EXCERPTED DATA START

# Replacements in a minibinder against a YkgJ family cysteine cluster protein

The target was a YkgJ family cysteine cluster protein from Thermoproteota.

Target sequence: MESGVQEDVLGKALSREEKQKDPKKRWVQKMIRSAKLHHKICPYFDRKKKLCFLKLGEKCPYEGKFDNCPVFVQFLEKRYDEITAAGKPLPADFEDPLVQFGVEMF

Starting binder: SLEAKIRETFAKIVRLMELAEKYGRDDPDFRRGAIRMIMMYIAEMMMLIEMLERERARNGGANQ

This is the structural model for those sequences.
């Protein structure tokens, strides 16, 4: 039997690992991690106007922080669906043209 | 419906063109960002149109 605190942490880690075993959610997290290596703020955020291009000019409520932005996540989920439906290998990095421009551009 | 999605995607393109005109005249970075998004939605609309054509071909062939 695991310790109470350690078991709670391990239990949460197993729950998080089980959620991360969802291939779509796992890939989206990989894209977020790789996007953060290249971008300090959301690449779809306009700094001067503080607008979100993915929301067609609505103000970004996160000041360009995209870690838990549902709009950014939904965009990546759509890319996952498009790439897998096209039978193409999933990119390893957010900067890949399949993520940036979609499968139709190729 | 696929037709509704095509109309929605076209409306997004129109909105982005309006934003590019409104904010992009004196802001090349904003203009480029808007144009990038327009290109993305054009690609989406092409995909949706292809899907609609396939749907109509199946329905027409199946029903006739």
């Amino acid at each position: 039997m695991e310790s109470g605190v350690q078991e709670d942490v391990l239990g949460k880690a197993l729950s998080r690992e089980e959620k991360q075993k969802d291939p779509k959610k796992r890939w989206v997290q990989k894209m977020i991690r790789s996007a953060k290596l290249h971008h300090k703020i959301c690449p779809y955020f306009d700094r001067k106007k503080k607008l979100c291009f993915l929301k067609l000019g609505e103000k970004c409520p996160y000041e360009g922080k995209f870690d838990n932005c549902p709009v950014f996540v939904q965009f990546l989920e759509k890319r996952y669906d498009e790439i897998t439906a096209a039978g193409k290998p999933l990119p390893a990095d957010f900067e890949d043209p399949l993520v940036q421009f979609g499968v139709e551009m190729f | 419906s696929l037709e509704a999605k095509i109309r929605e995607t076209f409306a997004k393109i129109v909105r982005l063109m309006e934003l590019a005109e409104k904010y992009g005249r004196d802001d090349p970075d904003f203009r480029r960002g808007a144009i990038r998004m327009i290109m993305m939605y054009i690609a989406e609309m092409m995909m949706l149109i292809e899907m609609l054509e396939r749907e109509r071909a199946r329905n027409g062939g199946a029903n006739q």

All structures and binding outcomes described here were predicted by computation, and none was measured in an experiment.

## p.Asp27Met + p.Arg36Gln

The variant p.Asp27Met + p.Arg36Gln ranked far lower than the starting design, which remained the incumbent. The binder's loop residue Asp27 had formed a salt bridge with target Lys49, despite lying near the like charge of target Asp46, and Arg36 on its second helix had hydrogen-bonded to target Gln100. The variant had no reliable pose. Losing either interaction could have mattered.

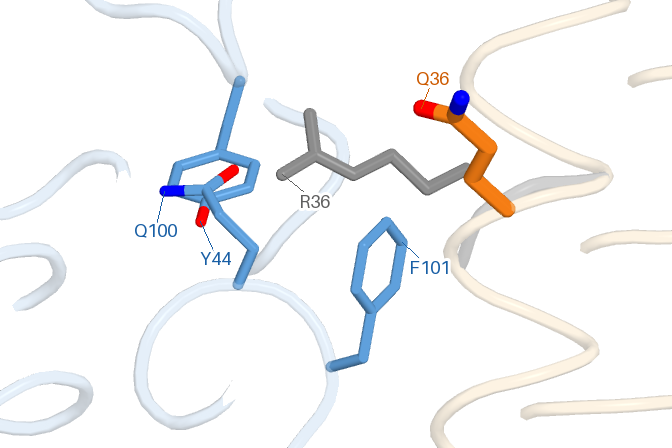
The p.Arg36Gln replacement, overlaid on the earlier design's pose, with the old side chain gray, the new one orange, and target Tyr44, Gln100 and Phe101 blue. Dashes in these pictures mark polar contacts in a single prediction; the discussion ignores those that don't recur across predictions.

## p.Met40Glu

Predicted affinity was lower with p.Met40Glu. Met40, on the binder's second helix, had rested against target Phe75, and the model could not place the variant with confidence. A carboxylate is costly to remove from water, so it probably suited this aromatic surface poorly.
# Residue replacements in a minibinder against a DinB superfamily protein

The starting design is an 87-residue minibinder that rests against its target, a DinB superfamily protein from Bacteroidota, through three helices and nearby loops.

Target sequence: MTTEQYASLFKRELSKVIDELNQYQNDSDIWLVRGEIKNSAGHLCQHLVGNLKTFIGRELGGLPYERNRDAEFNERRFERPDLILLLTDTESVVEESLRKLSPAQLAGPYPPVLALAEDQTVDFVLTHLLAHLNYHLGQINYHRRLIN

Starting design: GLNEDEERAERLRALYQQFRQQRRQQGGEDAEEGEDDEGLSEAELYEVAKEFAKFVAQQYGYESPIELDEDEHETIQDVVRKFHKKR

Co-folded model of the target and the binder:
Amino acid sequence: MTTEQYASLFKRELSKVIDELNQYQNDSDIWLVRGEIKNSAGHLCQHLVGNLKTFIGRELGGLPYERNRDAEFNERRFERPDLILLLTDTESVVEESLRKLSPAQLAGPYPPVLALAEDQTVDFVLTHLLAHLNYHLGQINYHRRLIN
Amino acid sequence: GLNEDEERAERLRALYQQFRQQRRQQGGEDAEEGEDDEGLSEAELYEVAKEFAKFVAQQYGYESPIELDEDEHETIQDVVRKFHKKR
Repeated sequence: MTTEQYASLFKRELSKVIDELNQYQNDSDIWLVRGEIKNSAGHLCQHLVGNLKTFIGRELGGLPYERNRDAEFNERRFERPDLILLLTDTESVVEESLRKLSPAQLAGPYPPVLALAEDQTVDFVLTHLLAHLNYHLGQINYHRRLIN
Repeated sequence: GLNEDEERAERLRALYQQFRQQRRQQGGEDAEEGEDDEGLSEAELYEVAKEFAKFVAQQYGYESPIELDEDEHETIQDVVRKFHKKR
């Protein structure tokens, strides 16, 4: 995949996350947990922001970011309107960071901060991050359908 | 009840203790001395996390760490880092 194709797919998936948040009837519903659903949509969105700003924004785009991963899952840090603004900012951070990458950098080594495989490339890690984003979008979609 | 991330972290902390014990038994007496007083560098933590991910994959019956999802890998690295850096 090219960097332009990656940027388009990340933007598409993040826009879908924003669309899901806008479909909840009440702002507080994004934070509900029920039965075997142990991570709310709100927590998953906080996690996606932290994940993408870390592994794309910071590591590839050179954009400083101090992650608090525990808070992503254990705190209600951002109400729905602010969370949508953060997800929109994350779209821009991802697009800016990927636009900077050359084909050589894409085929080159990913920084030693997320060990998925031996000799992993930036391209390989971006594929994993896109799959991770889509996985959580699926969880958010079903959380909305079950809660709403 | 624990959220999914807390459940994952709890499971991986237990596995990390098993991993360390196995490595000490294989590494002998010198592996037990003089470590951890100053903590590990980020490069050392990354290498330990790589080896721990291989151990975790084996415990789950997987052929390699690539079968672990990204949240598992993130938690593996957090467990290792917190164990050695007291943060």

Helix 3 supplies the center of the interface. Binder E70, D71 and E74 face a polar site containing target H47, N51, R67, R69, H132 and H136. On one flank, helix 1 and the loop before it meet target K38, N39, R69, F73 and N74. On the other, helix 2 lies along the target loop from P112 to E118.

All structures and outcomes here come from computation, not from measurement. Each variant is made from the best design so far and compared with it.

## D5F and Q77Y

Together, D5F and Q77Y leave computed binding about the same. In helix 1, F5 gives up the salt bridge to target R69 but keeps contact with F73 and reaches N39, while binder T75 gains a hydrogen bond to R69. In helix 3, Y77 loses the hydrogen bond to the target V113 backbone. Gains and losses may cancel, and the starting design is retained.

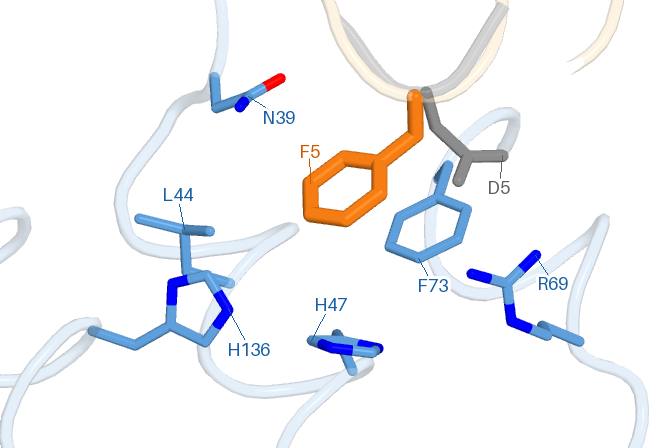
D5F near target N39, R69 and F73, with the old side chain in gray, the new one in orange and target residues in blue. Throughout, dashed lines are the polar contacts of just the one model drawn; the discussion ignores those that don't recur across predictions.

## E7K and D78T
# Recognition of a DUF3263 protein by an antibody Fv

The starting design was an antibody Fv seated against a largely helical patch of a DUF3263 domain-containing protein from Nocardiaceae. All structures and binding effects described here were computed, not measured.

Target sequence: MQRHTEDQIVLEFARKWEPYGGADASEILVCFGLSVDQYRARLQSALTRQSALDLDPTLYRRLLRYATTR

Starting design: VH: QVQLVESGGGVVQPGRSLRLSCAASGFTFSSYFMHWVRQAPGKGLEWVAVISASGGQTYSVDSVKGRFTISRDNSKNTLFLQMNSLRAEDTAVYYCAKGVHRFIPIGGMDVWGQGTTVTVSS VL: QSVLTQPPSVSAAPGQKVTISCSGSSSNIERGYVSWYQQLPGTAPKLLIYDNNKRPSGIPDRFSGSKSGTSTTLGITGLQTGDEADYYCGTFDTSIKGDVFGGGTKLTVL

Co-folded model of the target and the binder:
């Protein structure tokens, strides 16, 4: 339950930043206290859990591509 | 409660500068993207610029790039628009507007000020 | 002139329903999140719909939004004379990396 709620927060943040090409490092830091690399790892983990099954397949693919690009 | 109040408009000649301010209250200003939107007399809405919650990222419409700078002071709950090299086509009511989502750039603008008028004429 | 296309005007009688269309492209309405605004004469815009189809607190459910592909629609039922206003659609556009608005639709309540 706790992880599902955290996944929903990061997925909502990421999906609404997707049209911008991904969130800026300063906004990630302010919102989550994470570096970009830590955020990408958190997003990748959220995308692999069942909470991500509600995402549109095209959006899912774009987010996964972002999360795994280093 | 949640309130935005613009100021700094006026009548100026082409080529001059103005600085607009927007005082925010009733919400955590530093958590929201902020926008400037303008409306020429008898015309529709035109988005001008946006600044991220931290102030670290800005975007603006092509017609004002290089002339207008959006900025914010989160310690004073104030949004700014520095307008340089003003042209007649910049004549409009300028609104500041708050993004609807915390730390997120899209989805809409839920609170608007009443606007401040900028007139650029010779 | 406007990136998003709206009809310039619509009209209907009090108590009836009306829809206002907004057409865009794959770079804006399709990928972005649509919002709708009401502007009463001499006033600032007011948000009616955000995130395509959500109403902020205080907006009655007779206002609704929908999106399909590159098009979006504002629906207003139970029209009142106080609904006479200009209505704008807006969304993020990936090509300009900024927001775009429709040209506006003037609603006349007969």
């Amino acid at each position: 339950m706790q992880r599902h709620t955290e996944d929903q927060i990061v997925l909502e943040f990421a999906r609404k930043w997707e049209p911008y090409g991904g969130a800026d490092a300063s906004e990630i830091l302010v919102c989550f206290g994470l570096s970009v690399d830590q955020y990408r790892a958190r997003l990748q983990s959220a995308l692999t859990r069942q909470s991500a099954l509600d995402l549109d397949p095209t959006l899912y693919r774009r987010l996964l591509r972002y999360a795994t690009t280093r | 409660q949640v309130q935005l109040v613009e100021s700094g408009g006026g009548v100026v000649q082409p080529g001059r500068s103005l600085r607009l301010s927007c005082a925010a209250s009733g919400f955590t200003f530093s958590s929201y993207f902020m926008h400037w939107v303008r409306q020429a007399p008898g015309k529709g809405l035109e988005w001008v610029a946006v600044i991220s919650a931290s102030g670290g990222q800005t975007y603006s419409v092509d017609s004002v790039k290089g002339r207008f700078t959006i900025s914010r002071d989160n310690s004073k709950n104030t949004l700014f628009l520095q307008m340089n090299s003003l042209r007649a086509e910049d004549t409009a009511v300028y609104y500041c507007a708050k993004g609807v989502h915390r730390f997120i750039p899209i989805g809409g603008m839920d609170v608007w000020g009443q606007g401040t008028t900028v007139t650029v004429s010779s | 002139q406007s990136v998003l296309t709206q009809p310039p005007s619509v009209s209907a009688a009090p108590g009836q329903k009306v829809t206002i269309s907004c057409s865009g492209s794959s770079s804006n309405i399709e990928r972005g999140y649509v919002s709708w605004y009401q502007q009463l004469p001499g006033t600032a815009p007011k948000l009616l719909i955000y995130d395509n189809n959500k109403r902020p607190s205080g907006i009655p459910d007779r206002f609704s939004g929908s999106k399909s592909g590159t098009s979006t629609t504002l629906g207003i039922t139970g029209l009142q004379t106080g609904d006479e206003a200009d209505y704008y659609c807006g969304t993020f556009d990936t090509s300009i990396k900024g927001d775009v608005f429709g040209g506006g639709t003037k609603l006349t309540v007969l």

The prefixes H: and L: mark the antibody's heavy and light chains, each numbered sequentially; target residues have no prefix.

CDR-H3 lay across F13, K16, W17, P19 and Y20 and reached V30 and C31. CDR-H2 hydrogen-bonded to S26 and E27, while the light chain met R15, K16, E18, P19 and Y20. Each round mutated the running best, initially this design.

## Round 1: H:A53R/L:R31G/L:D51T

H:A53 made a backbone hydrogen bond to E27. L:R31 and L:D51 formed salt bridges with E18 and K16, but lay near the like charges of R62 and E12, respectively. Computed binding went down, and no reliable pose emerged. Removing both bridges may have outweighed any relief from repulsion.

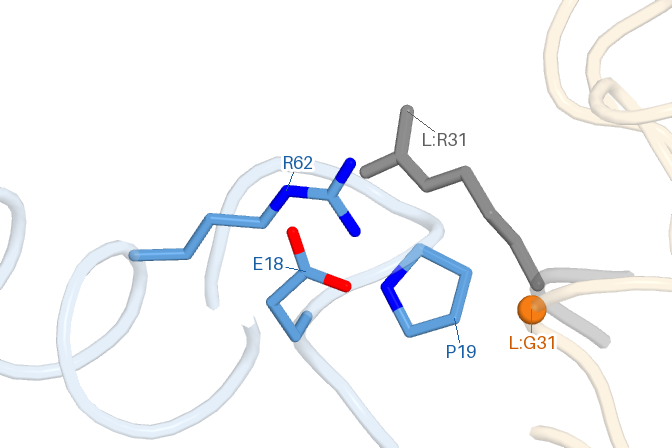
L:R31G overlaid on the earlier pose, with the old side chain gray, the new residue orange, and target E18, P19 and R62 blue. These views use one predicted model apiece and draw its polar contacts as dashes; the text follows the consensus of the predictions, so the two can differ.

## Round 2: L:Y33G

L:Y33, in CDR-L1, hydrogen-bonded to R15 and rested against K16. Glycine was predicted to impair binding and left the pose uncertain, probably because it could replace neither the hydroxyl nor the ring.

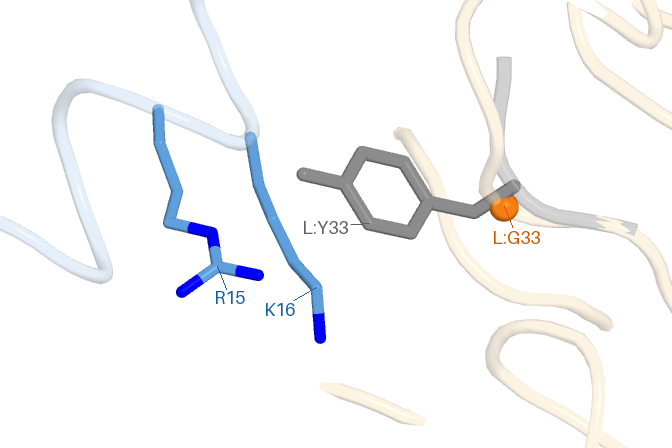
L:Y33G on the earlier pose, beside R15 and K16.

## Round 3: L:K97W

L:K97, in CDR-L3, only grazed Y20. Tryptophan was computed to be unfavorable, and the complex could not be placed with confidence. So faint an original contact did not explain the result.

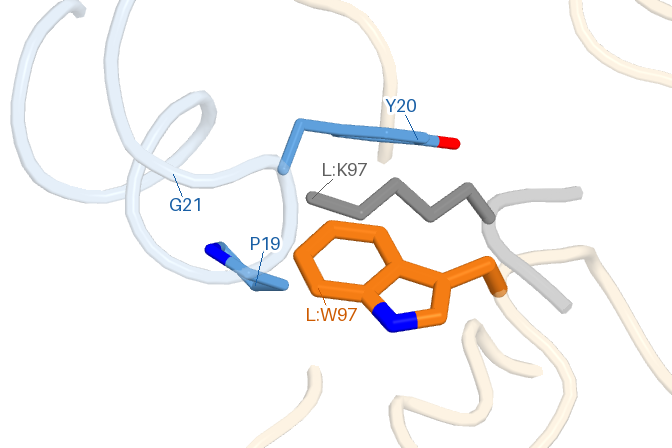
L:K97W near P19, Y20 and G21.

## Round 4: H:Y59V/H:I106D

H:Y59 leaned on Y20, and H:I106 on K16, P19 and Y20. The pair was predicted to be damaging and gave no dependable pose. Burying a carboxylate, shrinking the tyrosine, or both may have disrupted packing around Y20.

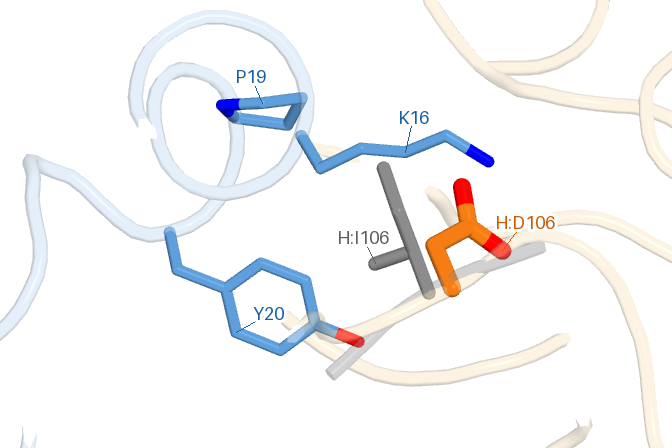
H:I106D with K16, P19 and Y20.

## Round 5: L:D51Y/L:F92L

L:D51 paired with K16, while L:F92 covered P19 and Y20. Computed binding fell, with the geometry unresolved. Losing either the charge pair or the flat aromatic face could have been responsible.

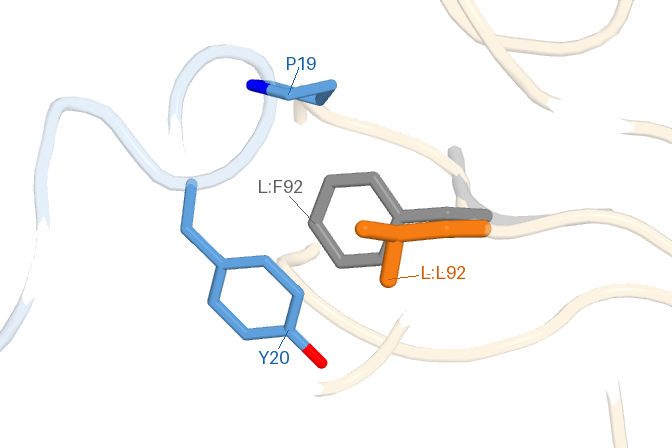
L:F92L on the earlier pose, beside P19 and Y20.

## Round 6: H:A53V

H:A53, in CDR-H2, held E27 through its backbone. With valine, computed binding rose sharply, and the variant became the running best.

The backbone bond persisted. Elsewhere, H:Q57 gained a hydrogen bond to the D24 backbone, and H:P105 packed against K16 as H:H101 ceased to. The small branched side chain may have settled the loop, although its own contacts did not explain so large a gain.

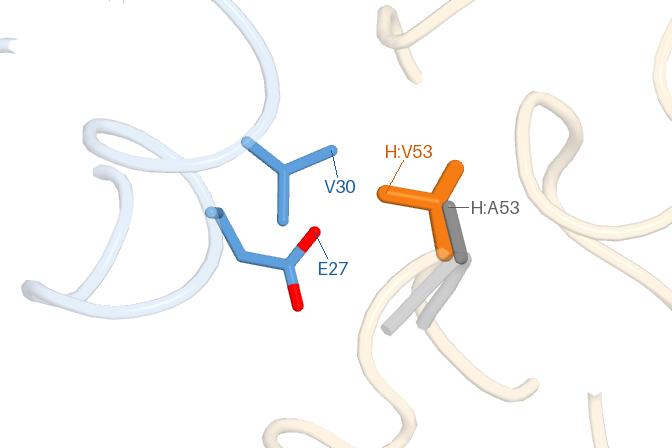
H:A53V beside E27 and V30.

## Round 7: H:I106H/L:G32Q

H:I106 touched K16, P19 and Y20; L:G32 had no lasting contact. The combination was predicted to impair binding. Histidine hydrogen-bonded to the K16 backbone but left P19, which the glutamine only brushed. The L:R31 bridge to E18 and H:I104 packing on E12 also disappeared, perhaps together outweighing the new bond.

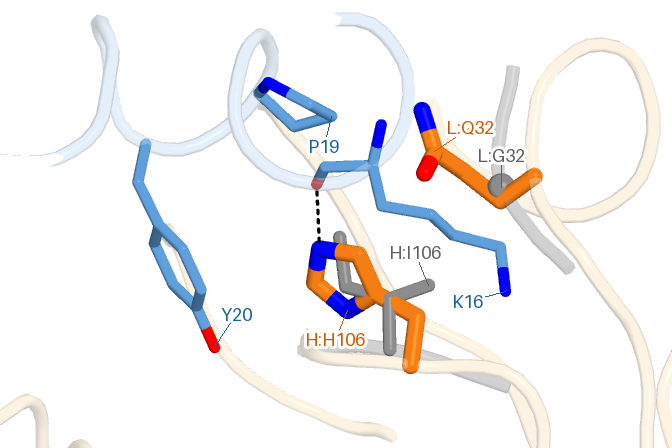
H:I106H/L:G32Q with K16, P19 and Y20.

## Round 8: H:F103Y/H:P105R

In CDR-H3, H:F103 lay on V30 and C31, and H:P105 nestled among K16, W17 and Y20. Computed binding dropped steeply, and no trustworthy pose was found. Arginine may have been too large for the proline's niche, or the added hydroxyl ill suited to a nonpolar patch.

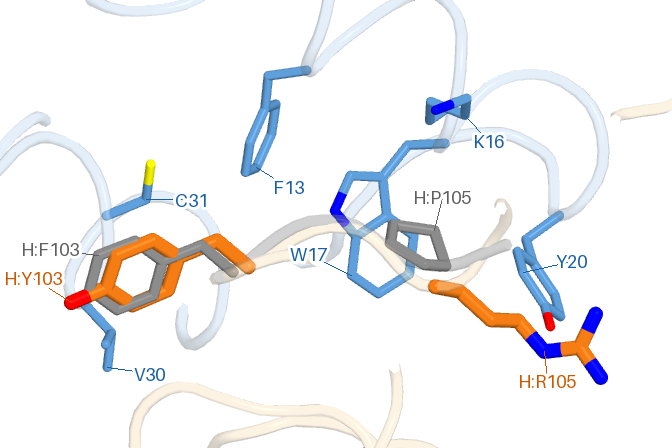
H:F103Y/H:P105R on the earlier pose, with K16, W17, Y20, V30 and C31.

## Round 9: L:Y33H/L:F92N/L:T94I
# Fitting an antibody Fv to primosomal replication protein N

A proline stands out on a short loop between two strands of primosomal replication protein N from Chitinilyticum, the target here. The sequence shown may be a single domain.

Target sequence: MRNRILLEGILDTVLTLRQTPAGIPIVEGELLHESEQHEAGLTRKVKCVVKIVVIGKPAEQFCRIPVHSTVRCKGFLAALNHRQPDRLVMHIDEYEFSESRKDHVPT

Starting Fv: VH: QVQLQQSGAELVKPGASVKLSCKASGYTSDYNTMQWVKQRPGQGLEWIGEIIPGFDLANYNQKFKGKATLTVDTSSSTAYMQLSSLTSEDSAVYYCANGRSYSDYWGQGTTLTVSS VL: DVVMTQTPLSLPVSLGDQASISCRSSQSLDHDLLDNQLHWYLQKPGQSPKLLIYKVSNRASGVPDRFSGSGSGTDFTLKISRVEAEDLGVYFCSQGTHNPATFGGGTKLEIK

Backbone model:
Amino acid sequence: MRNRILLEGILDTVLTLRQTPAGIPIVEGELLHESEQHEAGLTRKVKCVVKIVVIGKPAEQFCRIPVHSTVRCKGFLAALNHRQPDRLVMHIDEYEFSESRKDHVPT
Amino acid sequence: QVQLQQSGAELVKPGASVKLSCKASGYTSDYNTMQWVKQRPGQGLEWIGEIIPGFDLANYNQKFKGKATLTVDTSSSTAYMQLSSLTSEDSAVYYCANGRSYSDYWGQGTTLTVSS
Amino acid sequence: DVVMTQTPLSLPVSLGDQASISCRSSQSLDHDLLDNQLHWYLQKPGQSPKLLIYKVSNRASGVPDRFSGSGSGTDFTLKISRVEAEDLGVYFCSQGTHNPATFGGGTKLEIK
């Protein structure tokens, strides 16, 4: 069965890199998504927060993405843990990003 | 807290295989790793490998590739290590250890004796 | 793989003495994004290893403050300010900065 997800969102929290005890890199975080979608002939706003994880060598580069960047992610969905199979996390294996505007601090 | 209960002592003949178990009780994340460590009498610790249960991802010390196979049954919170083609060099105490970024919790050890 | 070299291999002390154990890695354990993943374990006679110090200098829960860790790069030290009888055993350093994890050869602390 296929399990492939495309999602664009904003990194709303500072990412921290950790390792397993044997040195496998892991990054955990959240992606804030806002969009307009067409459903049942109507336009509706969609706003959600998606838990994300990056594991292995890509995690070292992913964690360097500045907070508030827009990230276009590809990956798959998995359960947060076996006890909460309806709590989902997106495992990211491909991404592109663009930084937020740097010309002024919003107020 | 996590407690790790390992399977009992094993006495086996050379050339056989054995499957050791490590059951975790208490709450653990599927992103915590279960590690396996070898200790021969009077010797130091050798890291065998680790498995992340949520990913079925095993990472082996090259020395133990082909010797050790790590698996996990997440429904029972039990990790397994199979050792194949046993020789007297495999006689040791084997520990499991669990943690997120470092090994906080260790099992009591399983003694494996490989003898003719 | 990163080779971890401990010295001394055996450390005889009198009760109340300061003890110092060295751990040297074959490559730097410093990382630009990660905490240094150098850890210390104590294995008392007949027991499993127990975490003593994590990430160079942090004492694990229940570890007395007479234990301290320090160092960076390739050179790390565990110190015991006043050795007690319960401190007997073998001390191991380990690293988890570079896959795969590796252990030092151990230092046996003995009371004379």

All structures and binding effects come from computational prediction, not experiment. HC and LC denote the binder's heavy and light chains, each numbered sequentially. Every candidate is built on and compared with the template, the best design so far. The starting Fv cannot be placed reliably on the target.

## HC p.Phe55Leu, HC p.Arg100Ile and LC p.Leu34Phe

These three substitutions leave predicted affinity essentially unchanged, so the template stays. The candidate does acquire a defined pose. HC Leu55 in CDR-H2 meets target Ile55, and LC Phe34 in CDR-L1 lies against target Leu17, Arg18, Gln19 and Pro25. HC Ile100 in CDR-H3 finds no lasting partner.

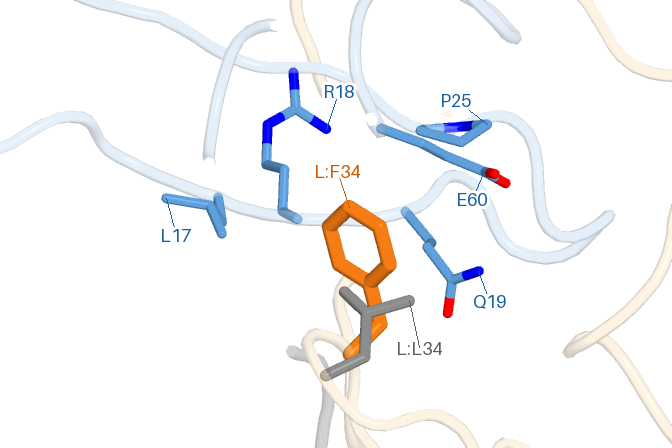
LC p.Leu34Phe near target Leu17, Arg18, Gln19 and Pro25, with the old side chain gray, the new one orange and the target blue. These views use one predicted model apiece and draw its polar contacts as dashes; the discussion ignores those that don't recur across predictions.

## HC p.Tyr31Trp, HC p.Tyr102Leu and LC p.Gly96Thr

EXCERPTED DATA END

• **YOUR OBJECTIVE**:
Repeat exactly the lines above, from the line that contains "Helix 3 supplies" down through the line that contains "# Recognition of". Include both of those lines and none of the pictures.

• **OUTPUT OF THE TASK**:
Helix 3 supplies the center of the interface. Binder E70, D71 and E74 face a polar site containing target H47, N51, R67, R69, H132 and H136. On one flank, helix 1 and the loop before it meet target K38, N39, R69, F73 and N74. On the other, helix 2 lies along the target loop from P112 to E118.

All structures and outcomes here come from computation, not from measurement. Each variant is made from the best design so far and compared with it.

## D5F and Q77Y

Together, D5F and Q77Y leave computed binding about the same. In helix 1, F5 gives up the salt bridge to target R69 but keeps contact with F73 and reaches N39, while binder T75 gains a hydrogen bond to R69. In helix 3, Y77 loses the hydrogen bond to the target V113 backbone. Gains and losses may cancel, and the starting design is retained.

D5F near target N39, R69 and F73, with the old side chain in gray, the new one in orange and target residues in blue. Throughout, dashed lines are the polar contacts of just the one model drawn; the discussion ignores those that don't recur across predictions.

## E7K and D78T
# Recognition of a DUF3263 protein by an antibody Fv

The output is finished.